Genome study reveals 'gray zone' of animals transitioning from one species to two
There is usually no ambiguity about species delineation when distant lineages are compared. For instance, there is no doubt that dogs and cats belong to two different species. However, such distinction becomes less clear-cut when comparing recently diverged groups of individuals, between which interbreeding is still to some extent possible. This is the paradox of speciation: a gradual, continuous process that ultimately leads to distinct biological entities.

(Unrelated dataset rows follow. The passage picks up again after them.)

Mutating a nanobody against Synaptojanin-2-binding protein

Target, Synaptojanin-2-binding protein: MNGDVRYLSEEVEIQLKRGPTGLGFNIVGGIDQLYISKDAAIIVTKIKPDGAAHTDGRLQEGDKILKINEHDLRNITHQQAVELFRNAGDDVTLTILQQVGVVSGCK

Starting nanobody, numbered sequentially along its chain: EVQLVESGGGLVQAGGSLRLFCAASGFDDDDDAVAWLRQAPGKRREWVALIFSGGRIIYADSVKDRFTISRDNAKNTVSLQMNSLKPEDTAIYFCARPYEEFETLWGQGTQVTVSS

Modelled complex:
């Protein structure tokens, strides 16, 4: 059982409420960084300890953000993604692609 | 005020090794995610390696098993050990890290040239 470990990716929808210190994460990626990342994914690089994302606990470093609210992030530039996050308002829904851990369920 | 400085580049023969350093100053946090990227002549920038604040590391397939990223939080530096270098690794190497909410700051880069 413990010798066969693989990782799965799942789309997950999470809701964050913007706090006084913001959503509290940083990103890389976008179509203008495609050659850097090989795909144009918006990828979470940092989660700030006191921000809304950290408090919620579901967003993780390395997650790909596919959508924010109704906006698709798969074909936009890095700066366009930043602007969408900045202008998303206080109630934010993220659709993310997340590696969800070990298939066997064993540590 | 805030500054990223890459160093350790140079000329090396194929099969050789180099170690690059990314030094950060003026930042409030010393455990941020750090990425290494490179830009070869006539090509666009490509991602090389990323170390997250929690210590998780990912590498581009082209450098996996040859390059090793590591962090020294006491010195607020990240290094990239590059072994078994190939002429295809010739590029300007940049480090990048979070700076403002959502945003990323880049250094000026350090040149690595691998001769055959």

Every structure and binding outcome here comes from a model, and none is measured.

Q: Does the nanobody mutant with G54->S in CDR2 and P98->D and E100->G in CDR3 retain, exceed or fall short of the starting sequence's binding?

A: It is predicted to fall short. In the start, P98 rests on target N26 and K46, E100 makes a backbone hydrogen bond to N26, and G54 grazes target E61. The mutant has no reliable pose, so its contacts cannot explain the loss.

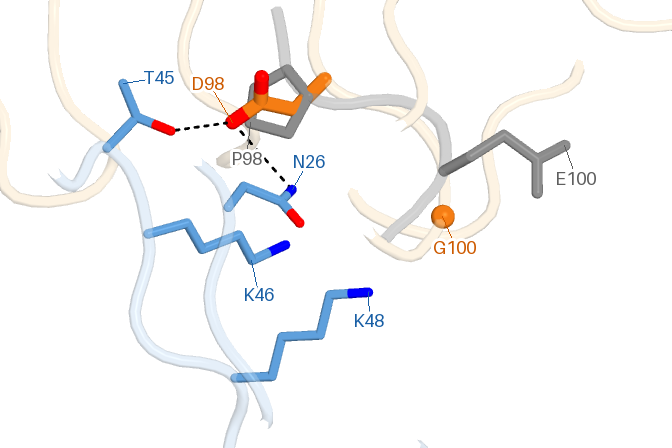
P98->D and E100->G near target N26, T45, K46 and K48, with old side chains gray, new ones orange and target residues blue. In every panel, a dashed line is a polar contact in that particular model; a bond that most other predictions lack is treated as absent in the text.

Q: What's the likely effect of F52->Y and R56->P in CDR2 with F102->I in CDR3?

New research publishing December 27 in the open access journal PLOS Biology from French biologists Camille Roux, Christelle Fraïsse, Jonathan Romiguier, Yoann Anciaux, Nicolas Galtier and Nicolas Bierne (CNRS - University Montpellier) characterizes the ability of populations to interbreed and exchange genes as a function of the level divergence of their genomes. These authors improved existing methods, allowing them to infer the history of speciation by modelling the confounding effect of natural selection, drift and migration rates, thereby accounting for the differing patterns of variation seen in different parts of the genome.
The new method was applied to a large genomic dataset consisting of 61 pairs of populations or species of animals. Their analysis uncovered a zone of intermediate molecular divergence, between 0.5% and 2% of differences between genomes, in which the transition from one to two species proceeds - the "gray zone of speciation." Pairs of populations/species falling in this zone are typically characterized by a semi-permeable genome: some genes are freely exchanged between populations, but some are blocked and contribute to isolation - the so-called species barriers. Among the 61 population pairs in this study, the "gray zone" included types of mussel, gorilla, trumpet worm, earthworm, butterfly and mosquito where the animals are in the process of splitting into two species, but still occasionally exchange genetic material.
The authors found that the limits of the gray zone appear somewhat universal and independent of the life-history traits or ecology of the species. This multi-species analysis sheds light on the process of speciation at genomic level, but further highlights the intrinsic difficulty of delineating species in the "gray zone," with important implications for conservation and the management of animal biodiversity.